New technology for screening for the presence of Barrett’s Oesophagus has been developed. The technology combines a device which allows for easy and accurate harvesting of the desired site with an improved diagnostic tool.

Market opportunity
Social factors and an ageing population are causing the global incidence of Barrett’s Oesophagus (Barrett’s) to increase. It is estimated that 10% of patients with recurrent gastroesophageal reflux disease (GORD) will progress to Barrett’s. This equates to approximately 1-2% of the population. It has been estimated that there are approximately one million people in the USA with diagnosed pre-cancerous Barrett’s.

Clinical Benefit
Current testing methods typically take 5 days and require to be conducted by experienced senior clinical staff plus dedicated pathology facilities; however results using this new technology can be obtained in twenty minutes via Enzyme-Linked Immunosorbent Assay (ELISA) techniques.

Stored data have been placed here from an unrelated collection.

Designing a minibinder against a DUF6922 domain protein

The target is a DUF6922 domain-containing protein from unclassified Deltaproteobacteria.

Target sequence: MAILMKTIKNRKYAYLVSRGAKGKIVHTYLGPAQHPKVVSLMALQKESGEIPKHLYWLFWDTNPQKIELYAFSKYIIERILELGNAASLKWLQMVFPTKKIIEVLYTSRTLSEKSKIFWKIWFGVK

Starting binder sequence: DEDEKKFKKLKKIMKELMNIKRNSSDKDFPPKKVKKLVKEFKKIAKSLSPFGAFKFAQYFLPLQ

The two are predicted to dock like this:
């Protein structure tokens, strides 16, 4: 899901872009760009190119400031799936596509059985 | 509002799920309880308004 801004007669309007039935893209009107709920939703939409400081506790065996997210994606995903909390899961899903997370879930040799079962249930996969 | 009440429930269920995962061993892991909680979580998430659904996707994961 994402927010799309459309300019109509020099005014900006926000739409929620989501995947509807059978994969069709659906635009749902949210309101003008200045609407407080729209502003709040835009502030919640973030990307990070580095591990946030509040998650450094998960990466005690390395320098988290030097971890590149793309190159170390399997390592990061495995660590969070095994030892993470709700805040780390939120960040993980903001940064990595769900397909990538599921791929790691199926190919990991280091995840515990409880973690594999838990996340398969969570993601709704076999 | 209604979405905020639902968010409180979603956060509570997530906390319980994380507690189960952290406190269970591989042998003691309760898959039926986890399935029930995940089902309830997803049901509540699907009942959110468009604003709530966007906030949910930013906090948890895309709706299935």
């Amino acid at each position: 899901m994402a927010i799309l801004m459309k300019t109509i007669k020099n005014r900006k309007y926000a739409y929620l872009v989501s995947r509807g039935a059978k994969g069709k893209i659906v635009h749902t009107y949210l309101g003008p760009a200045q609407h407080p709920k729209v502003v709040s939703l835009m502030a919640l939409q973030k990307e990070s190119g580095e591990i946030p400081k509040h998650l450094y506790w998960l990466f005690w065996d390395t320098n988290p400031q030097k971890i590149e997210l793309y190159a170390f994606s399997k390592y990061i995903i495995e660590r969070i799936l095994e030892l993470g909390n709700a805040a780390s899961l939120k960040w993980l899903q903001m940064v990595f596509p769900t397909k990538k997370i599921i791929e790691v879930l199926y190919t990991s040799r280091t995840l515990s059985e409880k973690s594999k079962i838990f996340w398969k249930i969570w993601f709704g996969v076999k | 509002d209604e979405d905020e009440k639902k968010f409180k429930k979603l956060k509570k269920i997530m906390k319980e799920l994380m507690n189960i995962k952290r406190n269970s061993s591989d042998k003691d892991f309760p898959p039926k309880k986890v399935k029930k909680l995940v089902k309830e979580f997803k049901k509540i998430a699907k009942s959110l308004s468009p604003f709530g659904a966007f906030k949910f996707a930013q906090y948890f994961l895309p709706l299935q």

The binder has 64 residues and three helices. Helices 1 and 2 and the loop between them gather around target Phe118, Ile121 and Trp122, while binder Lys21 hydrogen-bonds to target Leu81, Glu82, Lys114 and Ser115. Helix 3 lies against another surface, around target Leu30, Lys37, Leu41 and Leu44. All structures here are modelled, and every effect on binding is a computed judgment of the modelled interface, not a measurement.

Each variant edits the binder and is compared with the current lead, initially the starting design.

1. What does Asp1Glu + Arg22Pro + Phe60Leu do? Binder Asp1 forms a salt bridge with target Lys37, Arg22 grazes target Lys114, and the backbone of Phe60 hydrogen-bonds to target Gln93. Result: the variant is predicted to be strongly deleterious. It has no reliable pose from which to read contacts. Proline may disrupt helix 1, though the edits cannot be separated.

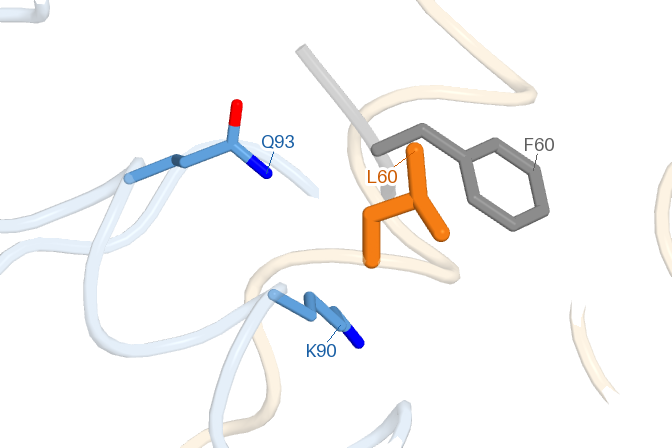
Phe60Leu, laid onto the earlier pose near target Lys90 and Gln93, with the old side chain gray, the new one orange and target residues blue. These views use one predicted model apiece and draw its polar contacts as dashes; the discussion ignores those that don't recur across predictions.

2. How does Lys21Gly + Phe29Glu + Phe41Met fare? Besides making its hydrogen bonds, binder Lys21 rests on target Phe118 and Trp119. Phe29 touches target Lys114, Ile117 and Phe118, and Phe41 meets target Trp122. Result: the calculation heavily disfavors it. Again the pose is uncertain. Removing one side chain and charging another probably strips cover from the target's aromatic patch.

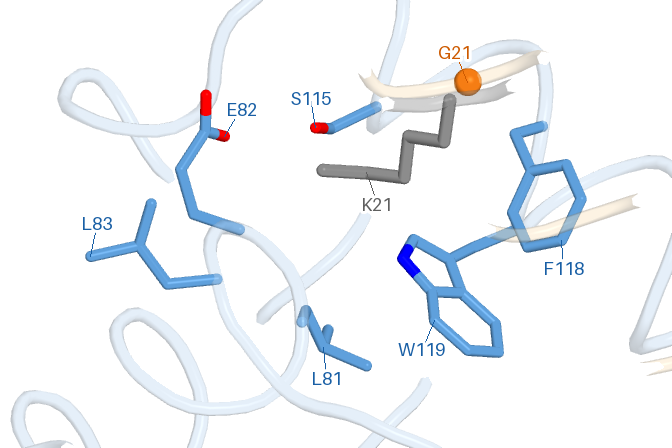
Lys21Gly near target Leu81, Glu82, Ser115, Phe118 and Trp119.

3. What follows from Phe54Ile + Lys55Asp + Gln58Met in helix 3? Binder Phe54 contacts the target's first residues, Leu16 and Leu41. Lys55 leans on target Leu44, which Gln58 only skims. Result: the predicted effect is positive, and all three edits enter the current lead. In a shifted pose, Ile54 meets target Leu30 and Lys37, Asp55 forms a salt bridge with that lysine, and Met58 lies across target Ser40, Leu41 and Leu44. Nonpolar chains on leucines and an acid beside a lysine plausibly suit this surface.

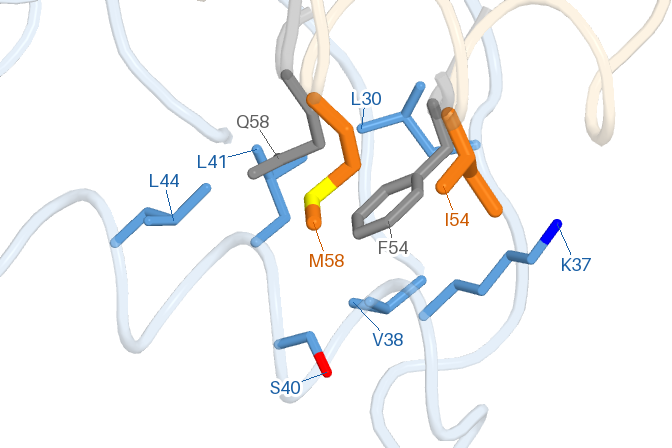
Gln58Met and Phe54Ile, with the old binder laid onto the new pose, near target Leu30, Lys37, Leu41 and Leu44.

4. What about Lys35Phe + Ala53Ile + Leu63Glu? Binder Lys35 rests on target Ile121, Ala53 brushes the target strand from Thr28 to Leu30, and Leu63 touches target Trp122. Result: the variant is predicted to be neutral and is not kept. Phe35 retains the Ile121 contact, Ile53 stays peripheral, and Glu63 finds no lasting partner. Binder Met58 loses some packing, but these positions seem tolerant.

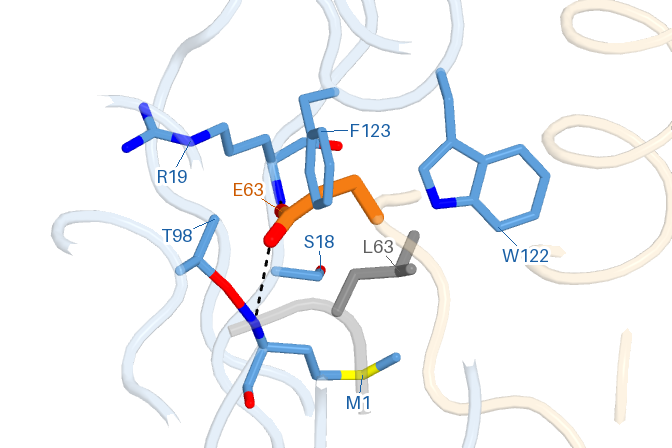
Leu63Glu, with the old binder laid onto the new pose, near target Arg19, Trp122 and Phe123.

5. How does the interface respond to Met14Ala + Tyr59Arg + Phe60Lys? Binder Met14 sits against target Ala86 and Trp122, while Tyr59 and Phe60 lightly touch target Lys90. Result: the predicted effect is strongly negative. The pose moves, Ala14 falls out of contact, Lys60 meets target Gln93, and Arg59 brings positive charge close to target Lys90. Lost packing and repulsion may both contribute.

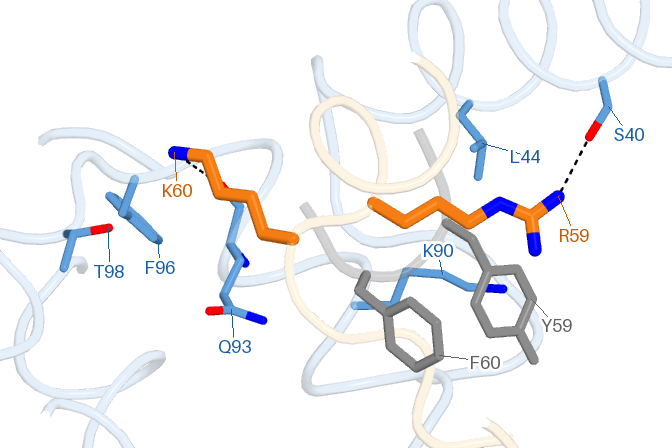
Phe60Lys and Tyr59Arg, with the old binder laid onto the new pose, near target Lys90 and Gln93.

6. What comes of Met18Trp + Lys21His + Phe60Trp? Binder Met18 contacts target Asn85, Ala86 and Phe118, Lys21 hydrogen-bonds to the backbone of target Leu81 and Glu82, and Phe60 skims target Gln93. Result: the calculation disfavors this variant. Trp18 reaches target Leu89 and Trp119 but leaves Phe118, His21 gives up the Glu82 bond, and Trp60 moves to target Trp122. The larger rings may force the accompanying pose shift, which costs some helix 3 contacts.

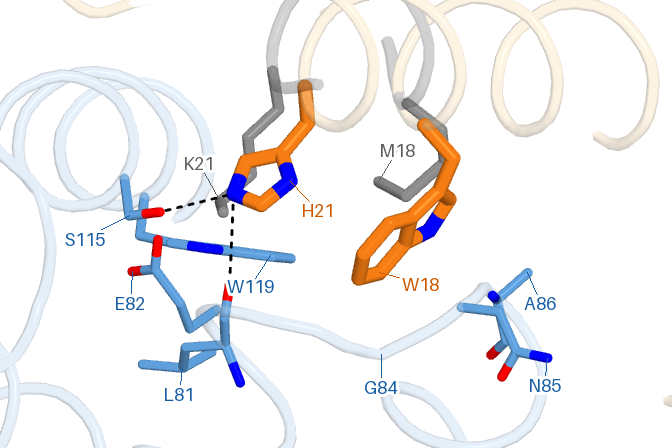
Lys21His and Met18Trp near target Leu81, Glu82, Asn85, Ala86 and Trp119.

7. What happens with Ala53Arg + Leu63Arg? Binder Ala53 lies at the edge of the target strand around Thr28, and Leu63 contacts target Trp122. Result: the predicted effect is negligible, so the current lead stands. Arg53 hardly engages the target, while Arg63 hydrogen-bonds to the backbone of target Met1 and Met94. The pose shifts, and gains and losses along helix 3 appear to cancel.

The sensitivity and specificity of the molecular markers have been demonstrated and offer an attractive alternative to the current biopsy technique; as well as being a potential tool for population screening or surveillance.

Summary of technology
  • Tissue harvesting device; designed and currently being prototyped
  • Device uses the more accessible nasal-gastro route
  • Allows for visual identification of Barrett’s affected tissue for greater clinical confidence
  • New, greatly simplified, diagnostic test that could be suitable for screening of Barrett’s Oesophagus.
  • Cost and time effective compared to existing methods
  • Can easily be performed by nursing staff
Prototypes are being developed and the testing methodology has been proven. SHIL is currently seeking commercial partners to develop the application to a commercial product.